Había una vez un niño que tenía muchísimos juguetes, pero un


buen día su abuelo le hizo un regalo muy especial. Se trataba de
una preciosa caja de madera, que contenía en su interior una serie
de soldaditos de plomo realizados a mano a base de fuego y metal.
Todos llevaban el fusil al hombro, vestían espléndidas chaquetas
rojas y pantalones azules y mantenían la mirada al frente.

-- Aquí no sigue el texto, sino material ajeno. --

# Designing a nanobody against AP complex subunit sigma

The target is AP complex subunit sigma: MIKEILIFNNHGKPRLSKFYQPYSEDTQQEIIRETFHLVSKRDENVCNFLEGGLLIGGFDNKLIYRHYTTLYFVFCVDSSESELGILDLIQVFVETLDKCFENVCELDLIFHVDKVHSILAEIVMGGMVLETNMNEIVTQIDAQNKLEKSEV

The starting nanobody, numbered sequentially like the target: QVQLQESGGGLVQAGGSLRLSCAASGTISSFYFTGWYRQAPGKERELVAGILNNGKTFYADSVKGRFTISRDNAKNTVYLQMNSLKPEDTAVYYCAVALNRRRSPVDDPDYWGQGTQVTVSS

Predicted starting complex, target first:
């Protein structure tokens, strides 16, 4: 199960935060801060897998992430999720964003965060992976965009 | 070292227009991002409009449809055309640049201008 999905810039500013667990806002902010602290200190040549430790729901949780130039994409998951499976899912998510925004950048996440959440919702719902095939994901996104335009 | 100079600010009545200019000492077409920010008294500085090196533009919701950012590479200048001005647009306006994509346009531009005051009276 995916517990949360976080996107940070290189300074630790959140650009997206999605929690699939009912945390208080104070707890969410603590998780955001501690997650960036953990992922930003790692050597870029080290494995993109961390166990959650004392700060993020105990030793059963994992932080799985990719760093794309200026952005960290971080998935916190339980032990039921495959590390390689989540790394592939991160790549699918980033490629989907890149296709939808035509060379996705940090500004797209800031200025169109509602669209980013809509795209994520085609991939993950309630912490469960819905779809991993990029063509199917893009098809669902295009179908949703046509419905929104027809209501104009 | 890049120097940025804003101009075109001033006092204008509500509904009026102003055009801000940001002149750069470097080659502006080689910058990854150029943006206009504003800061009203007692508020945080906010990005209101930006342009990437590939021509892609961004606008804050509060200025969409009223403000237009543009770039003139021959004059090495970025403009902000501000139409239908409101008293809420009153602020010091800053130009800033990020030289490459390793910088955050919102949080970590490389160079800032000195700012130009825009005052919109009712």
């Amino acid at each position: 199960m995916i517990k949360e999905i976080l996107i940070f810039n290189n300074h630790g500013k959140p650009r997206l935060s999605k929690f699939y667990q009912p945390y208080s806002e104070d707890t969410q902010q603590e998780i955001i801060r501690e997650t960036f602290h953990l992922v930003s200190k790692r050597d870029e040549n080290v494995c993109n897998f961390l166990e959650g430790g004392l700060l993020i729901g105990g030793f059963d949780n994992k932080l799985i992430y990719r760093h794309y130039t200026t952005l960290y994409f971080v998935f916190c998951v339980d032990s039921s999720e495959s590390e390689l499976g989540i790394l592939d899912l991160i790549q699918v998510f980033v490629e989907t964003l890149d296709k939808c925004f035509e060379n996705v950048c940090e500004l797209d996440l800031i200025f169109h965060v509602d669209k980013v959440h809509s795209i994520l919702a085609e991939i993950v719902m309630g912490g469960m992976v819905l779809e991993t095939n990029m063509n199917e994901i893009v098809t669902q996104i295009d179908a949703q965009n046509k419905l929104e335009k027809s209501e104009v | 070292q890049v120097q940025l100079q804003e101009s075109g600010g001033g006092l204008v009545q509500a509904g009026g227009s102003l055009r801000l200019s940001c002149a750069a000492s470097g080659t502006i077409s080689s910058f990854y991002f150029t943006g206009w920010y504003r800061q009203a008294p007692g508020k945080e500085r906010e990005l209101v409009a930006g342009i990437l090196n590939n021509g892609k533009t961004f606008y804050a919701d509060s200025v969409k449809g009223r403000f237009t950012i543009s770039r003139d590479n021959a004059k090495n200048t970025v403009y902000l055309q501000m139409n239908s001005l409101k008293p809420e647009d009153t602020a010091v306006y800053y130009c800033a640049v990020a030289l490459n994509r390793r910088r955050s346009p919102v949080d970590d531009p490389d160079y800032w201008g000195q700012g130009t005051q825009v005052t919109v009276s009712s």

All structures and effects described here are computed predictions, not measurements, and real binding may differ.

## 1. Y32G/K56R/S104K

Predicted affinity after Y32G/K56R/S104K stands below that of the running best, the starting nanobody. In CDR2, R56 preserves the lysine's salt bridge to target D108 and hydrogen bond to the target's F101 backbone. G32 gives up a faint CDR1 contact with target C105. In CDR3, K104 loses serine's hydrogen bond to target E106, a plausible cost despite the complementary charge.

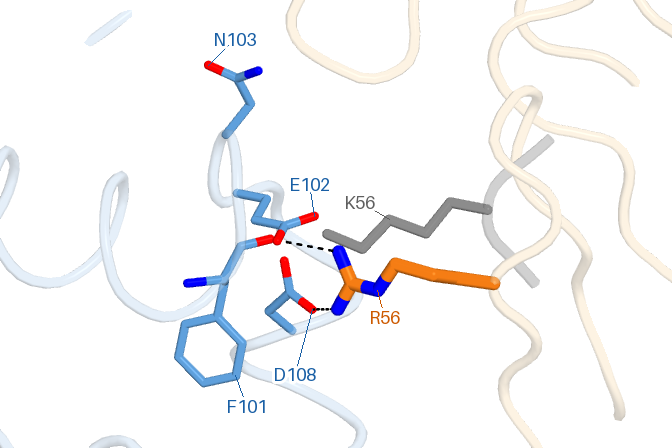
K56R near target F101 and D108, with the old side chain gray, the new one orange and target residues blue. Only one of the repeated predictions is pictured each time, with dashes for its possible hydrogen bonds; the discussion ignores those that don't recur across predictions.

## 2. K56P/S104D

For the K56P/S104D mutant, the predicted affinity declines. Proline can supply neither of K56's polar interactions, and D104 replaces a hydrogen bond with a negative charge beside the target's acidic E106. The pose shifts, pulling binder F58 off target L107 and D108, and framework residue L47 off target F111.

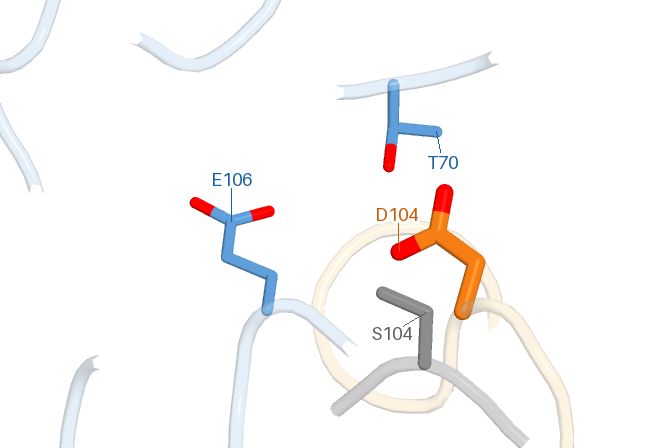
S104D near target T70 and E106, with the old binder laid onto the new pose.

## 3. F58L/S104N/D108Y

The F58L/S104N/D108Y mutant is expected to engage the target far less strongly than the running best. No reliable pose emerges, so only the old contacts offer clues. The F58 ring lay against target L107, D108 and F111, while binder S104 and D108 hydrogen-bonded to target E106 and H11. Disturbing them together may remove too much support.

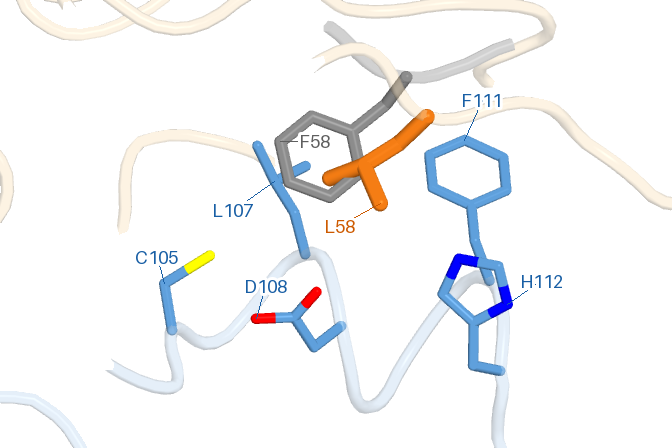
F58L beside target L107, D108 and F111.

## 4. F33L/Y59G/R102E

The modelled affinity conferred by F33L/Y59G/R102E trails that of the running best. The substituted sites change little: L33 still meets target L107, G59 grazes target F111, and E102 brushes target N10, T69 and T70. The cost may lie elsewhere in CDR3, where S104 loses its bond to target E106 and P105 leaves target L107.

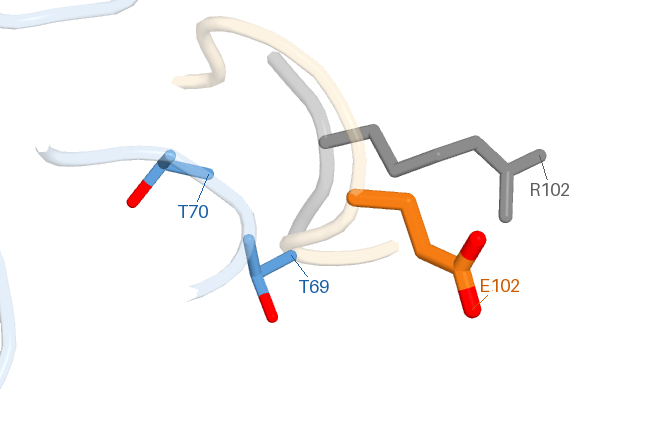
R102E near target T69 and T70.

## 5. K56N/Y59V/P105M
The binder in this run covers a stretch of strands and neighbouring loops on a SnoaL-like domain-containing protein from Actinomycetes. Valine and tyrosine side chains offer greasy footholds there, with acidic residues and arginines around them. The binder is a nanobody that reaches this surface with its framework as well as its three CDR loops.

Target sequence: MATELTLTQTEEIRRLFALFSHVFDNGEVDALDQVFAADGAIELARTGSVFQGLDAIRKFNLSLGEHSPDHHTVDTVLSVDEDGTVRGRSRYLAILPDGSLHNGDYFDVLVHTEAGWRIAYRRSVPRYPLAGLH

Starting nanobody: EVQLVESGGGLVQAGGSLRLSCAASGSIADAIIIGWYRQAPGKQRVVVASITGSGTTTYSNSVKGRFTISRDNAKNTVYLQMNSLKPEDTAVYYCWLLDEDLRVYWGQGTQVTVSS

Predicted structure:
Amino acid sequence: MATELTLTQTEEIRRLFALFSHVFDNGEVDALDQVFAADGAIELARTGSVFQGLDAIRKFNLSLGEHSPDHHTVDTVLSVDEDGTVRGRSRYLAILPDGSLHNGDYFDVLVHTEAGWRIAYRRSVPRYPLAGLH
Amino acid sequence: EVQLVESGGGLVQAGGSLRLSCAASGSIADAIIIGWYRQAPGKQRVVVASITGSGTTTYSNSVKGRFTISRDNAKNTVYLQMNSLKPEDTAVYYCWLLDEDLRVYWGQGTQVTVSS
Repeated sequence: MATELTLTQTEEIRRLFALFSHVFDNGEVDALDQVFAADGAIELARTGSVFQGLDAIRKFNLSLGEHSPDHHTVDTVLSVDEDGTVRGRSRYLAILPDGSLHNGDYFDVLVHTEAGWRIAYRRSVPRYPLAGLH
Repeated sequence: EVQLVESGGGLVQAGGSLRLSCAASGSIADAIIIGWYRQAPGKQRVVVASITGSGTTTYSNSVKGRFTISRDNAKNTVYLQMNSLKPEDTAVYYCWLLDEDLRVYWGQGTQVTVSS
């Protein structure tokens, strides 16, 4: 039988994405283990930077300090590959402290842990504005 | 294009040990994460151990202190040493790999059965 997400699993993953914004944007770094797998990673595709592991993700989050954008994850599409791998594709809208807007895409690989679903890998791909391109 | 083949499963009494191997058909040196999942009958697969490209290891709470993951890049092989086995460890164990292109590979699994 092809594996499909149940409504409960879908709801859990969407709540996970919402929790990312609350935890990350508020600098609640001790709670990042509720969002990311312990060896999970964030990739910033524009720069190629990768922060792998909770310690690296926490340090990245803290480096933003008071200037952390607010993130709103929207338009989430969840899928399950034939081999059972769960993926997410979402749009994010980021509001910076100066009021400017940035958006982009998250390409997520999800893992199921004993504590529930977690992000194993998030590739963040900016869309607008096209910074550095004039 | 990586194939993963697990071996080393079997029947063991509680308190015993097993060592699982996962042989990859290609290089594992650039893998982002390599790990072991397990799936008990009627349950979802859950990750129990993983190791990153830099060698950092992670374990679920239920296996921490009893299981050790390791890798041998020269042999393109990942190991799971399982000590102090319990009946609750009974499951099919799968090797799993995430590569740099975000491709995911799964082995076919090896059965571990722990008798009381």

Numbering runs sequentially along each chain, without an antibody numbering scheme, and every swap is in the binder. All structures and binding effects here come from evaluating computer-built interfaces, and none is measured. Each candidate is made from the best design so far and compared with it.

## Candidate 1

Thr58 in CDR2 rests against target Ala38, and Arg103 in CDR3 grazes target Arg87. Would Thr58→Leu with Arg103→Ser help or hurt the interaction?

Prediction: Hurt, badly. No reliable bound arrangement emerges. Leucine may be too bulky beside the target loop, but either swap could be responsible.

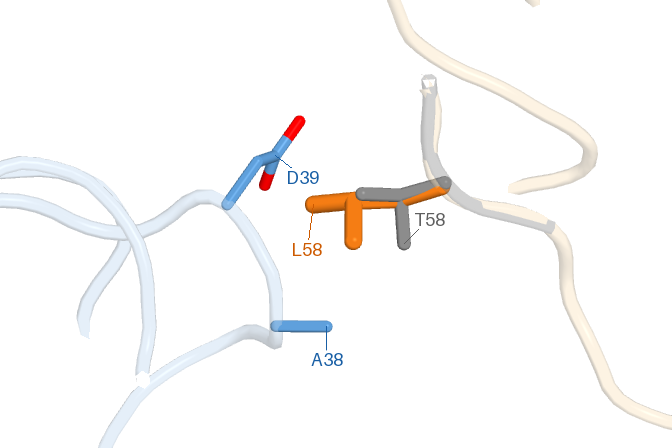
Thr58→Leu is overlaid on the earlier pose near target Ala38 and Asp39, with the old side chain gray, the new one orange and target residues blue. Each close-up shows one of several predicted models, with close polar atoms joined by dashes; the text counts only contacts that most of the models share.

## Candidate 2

– ¡Soldaditos de plomo! ¡Muchas gracias, abuelo! – dijo el niño con


alegría.

Inmediatamente el pequeño fue sacando con cuidado todos los


soldados de la caja, uno a uno, y los depositó sobre su escritorio
como si estuvieran en formación. ¡Qué elegantes lucían! Parecían
un ejército de verdad. Sin embargo, al sacar de la caja al último de
los soldaditos, el pequeño se percató de que le faltaba una pierna.
Lo que pasó fue que cuando los artesanos estaban fundiendo al
último de los soldados, se les terminó el plomo y tuvieron que
dejarlo sin una pierna.

El pequeño no se entristeció por ello, pero decidió colocarlo en el


sitio más especial en su habitación: lo situó frente a uno de sus
mejores juguetes, un hermoso castillo de papel donde vivía una
bella bailarina vestida con un delicado vestido de tul rosa. La
bailarina estaba apoyada sobre una sola pierna con sus brazos
estirados, lucía tan bella que el soldadito al verla ni siquiera reparó
en que se trataba de un pose de ballet y creyó que le faltaba una
pierna, al igual que a él.

Desde entonces cuando el pequeño se iba a dormir, el soldadito


pasaba largas horas mirando a la bailarina, ajeno al resto de los
juguetes de la habitación. De hecho, mientras los demás juguetes
saltaban y se divertían, el soldadito solo tenía ojos para su
bailarina:

– ¡Es tan bella y se parece tanto a mí! – pensaba el soldadito cada


vez que la veía.
Sin embargo, entre los juguetes había uno muy singular que no le
perdía pie ni pisada al soldadito de plomo. Se trataba de un
duende encerrado en una caja sorpresa, desde la que solía saltar
para asustar a todos los juguetes que se acercaran. Un día, el mal
humorado duende le dijo al soldadito:

– ¿Por qué me miras fijamente?

El soldadito no le contestó, prefirió desviar la mirada y mantener la


compostura.

– ¡Ah! ¿Te crees muy listo? ¡Atente a las consecuencias! – amenazó


el duende al soldadito.

Aquel incidente no habría tenido mayor trascendencia de no haber


sido porque una tarde, el niño decidió cambiar de lugar al soldadito
de plomo situándolo con el resto de sus compañeros, para que
fuesen a luchar al frente. Mientras los iba organizando, colocó al
soldadito de plomo en el borde de la ventana. Y, misteriosamente,
cuando el niño levantó la mirada, el soldadito ya no estaba. Buscó
por todos los rincones de su habitación pero no encontró al
soldado, y pensó que tal vez podría haberse caído a la calle con
una ráfaga de viento.

Sin embargo, en realidad había sido el duende de la caja sorpresa


que lo había lanzado por la ventana sin que nadie lo viera. El
pequeño no pudo bajar a buscar al soldadito porque había mal
tiempo y la lluvia azotaba con fuerza la fachada de su casa:

– Cuando cese la lluvia lo buscarás – le dijo su madre.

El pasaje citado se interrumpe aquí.